_What is expected:_
From the entries below, transcribe exactly the lines between the line holding "Glu107 to Gln with" and the line holding "## Glycine at 101", inclusive; skip all other lines.
++++ Information supplied ++++
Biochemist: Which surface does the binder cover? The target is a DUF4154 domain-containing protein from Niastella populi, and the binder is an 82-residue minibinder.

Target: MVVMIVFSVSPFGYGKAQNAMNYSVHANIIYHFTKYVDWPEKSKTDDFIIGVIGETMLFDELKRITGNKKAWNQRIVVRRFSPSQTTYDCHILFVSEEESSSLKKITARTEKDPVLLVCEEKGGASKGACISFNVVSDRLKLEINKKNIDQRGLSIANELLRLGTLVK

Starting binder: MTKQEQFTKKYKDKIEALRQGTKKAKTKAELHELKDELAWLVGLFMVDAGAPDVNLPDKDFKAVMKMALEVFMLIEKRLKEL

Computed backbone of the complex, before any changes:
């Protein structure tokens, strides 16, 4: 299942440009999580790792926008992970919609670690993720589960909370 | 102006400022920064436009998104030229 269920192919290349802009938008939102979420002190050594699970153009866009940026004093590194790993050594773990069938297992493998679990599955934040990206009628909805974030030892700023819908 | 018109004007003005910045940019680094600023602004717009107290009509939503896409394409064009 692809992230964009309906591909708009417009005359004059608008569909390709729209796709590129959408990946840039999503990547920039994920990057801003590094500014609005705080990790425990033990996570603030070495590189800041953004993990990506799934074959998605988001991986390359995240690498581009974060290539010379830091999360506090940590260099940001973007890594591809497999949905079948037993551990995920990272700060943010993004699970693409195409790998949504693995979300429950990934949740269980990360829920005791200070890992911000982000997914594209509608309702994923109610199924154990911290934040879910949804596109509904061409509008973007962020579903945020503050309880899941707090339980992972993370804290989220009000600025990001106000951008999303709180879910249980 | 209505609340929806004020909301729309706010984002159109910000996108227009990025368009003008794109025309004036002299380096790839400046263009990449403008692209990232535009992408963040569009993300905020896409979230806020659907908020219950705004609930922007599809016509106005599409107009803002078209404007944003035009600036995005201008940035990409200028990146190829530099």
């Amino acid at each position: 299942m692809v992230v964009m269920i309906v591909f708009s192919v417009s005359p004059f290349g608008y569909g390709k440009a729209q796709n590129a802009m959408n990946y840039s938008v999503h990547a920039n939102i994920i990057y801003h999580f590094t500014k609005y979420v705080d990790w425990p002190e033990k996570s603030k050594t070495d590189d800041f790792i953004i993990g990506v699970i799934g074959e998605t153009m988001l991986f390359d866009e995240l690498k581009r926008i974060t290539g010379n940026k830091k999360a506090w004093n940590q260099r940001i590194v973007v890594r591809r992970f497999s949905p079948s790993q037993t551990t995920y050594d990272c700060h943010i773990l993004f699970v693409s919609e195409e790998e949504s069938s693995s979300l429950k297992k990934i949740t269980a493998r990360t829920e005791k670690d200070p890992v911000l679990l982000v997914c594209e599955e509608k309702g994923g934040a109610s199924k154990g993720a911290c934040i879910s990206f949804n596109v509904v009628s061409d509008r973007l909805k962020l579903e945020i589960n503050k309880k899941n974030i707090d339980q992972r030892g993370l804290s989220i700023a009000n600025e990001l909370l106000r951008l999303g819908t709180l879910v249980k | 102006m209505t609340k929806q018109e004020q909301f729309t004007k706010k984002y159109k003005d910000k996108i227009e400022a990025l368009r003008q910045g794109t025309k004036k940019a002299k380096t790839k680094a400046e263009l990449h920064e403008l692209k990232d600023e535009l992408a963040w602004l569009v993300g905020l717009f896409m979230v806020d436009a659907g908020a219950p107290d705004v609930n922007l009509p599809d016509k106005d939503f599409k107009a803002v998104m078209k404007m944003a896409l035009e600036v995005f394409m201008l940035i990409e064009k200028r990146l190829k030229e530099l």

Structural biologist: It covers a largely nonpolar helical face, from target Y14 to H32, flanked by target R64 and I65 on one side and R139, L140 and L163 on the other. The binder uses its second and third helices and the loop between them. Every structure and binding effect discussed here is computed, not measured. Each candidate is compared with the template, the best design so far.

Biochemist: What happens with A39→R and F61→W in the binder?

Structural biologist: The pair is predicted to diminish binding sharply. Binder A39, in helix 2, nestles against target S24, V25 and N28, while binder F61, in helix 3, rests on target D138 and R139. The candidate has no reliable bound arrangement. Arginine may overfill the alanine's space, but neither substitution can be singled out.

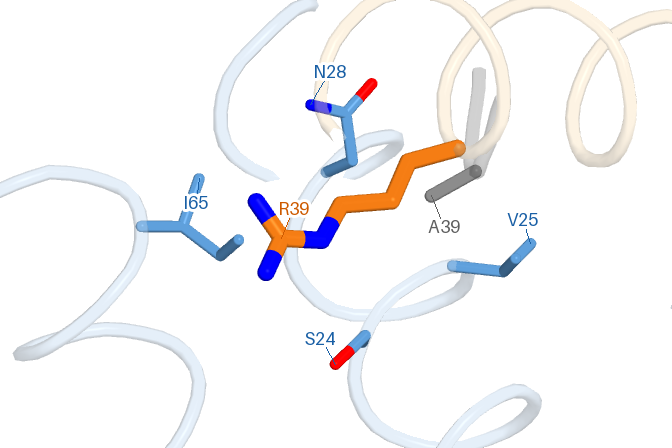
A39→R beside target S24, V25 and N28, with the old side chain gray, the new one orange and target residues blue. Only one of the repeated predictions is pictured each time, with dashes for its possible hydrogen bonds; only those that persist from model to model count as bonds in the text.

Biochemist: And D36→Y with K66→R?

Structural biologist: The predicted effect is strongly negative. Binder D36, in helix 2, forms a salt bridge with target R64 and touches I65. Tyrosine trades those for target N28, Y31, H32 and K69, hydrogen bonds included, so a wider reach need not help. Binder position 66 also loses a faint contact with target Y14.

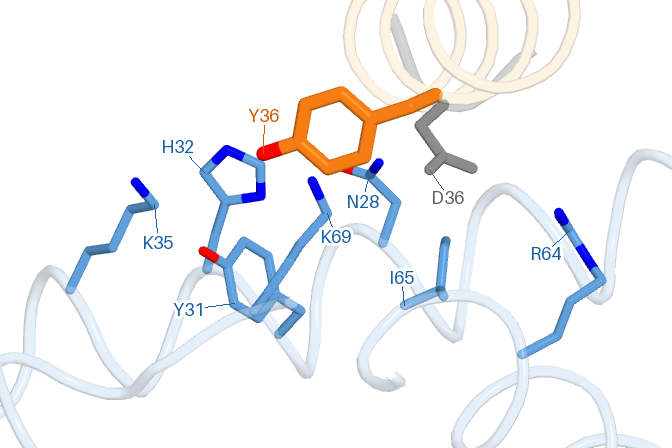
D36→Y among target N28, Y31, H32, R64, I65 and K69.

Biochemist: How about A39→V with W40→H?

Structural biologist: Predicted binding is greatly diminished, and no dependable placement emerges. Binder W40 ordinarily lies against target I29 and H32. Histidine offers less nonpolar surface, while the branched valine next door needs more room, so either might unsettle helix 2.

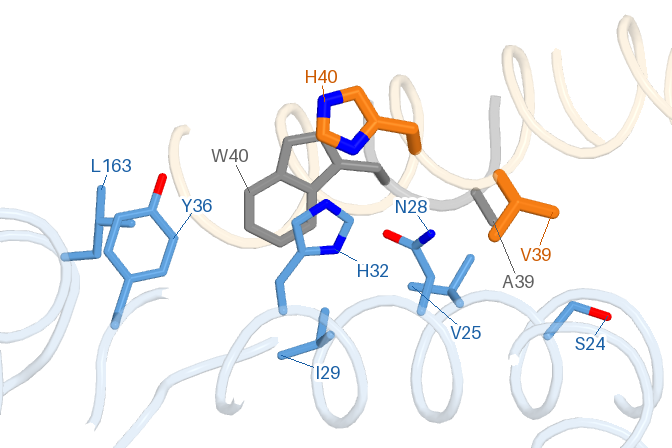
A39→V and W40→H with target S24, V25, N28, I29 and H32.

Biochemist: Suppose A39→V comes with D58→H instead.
++++
++++ Information supplied ++++
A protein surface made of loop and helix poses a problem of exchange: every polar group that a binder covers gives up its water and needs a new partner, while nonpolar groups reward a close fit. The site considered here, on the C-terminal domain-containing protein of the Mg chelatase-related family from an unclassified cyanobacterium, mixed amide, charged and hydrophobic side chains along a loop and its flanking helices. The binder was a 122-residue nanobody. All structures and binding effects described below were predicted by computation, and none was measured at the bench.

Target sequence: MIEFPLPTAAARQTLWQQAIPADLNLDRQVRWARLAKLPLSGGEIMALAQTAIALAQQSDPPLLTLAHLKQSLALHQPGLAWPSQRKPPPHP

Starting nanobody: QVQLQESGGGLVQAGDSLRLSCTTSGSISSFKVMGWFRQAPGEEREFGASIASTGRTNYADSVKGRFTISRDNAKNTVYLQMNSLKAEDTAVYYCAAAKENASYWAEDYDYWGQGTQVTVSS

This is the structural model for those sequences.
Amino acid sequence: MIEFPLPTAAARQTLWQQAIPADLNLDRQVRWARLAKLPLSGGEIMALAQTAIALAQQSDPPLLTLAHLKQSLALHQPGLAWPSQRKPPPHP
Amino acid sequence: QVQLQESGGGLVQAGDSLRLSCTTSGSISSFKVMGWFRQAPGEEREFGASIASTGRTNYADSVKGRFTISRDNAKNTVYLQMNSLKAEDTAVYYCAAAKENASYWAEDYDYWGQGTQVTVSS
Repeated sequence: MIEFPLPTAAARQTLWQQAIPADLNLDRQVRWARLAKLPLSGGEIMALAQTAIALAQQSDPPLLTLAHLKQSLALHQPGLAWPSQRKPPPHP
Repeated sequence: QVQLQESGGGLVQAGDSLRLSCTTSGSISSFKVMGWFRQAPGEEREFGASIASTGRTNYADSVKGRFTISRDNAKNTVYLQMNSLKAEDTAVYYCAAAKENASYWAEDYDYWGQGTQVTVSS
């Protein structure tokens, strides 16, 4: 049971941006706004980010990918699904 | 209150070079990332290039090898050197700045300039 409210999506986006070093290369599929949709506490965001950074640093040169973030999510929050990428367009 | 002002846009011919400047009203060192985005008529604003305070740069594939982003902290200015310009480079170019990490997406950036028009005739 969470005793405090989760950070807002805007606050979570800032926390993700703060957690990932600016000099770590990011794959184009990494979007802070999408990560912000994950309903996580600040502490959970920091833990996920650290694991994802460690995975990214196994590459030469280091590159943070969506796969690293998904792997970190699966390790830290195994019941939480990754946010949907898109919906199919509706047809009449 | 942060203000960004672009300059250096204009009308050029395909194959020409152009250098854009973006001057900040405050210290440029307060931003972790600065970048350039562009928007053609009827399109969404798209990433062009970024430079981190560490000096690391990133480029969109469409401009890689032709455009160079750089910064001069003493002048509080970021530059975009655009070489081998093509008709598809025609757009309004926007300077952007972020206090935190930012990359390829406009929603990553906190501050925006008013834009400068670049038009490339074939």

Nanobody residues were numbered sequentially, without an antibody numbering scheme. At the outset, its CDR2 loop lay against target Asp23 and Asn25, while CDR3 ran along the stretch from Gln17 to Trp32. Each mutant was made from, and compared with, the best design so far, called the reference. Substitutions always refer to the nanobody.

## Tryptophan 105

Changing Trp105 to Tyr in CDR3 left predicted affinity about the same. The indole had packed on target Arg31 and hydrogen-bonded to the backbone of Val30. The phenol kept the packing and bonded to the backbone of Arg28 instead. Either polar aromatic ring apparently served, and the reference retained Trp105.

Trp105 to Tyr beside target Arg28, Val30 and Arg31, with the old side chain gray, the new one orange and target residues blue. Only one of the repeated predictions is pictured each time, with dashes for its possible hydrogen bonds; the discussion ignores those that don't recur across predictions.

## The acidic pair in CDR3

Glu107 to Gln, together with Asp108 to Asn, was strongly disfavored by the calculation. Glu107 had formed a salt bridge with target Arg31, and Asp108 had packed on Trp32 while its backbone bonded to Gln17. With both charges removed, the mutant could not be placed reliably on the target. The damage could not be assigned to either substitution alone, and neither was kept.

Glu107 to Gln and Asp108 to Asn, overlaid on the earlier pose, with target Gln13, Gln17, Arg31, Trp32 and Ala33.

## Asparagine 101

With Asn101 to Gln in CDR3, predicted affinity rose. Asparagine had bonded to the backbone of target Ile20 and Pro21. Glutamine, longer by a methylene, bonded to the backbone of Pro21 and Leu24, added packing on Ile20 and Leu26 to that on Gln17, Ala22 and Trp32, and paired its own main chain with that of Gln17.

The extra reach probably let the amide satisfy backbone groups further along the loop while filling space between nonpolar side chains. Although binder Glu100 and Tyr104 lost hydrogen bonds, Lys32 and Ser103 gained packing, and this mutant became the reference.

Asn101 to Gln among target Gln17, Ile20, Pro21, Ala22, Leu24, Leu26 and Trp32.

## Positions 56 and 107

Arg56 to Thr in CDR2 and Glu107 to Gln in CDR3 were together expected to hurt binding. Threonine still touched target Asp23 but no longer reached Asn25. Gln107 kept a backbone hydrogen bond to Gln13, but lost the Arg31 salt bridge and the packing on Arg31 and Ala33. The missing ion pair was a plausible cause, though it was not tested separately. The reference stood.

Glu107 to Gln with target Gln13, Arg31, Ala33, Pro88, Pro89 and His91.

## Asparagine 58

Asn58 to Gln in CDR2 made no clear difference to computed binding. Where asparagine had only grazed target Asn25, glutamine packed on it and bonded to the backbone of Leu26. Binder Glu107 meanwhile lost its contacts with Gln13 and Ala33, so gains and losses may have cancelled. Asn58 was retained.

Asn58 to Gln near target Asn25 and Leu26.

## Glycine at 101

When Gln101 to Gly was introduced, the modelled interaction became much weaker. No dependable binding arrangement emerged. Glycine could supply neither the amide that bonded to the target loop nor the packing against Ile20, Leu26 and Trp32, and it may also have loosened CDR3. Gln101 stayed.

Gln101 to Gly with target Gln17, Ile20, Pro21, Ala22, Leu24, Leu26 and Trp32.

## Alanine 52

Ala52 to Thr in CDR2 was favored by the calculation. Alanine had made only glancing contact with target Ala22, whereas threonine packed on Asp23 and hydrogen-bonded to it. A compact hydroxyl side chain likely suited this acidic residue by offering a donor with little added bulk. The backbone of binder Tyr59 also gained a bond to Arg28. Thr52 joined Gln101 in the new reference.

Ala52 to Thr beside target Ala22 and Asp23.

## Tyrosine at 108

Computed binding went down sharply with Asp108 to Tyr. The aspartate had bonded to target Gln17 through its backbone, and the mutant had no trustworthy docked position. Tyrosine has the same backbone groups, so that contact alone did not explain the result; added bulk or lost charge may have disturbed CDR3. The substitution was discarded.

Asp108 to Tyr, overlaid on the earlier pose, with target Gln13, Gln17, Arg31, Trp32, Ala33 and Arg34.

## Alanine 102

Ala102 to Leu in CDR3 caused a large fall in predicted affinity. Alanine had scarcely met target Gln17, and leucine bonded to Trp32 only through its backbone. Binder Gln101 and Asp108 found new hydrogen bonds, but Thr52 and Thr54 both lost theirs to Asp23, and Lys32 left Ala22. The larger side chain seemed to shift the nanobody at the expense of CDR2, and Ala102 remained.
++++
++++ Information supplied ++++
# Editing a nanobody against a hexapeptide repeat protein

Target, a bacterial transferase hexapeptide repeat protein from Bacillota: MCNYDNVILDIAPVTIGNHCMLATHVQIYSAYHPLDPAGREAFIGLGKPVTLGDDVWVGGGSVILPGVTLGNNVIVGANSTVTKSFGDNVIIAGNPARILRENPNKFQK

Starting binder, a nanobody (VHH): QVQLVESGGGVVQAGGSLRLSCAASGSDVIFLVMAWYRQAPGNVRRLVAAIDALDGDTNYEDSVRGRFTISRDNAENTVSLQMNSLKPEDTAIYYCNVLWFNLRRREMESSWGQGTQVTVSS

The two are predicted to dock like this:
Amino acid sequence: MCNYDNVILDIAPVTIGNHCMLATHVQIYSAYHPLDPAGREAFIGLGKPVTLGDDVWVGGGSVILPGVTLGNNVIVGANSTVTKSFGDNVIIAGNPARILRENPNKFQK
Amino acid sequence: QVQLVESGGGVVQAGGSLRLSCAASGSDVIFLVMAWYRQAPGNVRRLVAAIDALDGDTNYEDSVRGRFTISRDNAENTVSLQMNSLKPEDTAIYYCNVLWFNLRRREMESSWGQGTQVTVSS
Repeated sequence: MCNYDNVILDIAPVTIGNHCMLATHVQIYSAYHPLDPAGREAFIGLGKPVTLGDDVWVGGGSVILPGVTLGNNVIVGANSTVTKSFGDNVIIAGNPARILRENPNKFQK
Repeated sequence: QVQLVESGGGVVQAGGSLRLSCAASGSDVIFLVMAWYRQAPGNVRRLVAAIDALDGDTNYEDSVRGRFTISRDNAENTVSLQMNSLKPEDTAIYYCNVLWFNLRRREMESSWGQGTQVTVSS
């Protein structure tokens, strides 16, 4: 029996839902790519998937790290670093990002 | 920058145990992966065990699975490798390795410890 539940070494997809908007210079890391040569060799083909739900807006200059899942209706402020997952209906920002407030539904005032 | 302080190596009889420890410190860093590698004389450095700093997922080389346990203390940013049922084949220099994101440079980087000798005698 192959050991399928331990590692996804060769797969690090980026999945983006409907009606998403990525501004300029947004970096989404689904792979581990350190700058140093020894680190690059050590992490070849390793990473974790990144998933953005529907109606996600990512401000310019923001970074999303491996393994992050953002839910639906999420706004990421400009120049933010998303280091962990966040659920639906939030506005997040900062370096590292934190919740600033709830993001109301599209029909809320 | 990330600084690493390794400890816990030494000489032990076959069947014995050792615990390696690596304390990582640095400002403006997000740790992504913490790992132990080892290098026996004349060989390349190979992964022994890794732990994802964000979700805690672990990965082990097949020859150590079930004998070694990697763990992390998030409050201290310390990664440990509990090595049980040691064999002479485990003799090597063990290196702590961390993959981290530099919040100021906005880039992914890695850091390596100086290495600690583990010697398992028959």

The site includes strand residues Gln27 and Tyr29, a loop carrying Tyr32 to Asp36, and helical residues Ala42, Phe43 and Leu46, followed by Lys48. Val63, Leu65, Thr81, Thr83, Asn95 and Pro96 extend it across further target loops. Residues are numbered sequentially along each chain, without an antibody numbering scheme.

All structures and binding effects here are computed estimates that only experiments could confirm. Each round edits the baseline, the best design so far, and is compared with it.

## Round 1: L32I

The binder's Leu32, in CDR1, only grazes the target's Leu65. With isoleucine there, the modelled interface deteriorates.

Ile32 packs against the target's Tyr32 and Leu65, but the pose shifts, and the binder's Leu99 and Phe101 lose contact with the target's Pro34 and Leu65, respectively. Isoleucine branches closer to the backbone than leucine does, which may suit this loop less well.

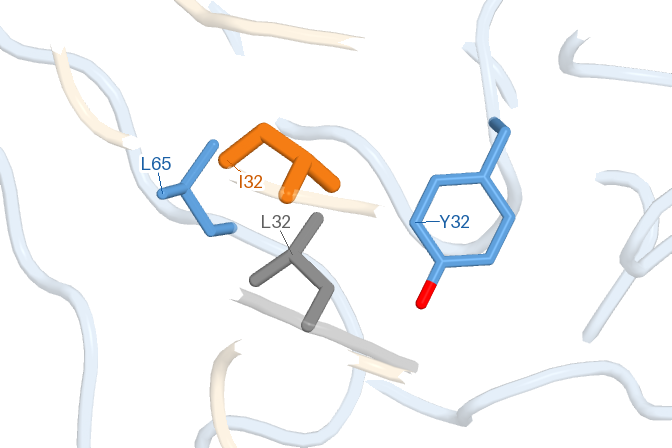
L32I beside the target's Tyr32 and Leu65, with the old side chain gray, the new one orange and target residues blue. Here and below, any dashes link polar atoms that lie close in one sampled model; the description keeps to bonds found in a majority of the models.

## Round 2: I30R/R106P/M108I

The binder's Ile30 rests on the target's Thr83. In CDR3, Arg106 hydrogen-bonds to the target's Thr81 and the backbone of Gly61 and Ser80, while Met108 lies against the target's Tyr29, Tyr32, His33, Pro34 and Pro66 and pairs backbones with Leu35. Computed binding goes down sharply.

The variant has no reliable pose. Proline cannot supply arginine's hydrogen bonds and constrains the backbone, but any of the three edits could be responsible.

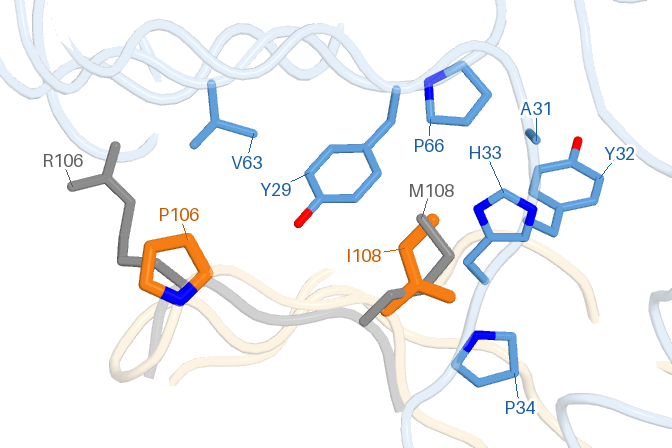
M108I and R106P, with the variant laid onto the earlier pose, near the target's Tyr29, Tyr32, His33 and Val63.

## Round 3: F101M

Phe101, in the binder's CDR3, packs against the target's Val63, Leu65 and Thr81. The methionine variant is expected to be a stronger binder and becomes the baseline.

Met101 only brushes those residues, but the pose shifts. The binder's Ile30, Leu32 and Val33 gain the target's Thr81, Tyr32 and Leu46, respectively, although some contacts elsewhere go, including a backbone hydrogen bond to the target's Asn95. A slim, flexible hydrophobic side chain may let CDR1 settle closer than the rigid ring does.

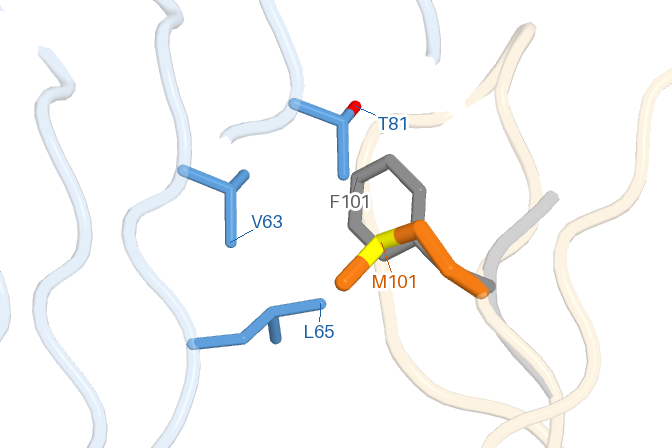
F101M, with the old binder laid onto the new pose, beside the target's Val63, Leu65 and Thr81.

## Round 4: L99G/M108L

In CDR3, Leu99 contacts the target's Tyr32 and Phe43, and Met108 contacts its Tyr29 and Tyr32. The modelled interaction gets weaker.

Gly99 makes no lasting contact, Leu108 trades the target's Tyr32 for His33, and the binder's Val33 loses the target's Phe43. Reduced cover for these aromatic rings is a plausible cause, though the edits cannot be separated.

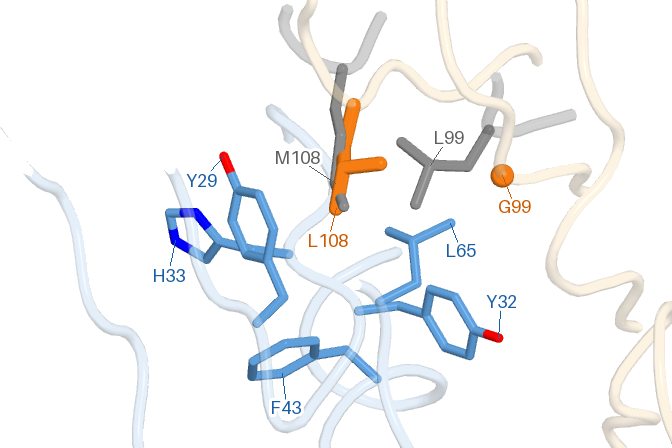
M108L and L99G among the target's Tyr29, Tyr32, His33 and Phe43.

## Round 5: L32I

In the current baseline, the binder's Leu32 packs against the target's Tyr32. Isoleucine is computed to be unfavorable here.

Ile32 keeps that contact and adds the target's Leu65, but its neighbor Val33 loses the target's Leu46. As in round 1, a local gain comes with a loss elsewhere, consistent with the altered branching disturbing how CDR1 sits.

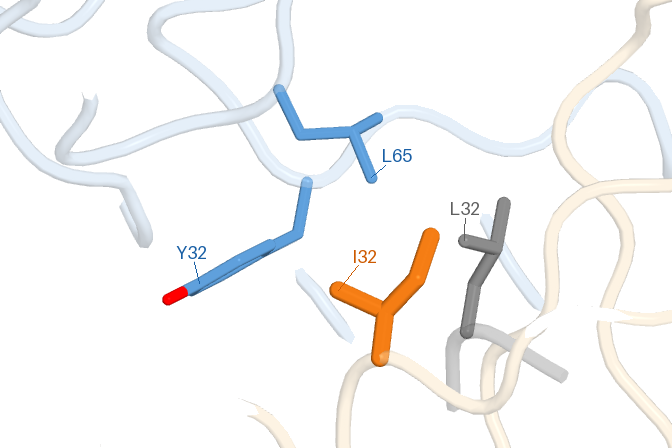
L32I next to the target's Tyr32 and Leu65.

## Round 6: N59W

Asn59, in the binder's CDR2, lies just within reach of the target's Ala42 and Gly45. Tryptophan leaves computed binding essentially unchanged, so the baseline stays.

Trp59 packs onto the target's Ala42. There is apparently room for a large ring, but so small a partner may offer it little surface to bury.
++++
_Solution to the problem:_
Glu107 to Gln with target Gln13, Arg31, Ala33, Pro88, Pro89 and His91.

## Asparagine 58

Asn58 to Gln in CDR2 made no clear difference to computed binding. Where asparagine had only grazed target Asn25, glutamine packed on it and bonded to the backbone of Leu26. Binder Glu107 meanwhile lost its contacts with Gln13 and Ala33, so gains and losses may have cancelled. Asn58 was retained.

Asn58 to Gln near target Asn25 and Leu26.

## Glycine at 101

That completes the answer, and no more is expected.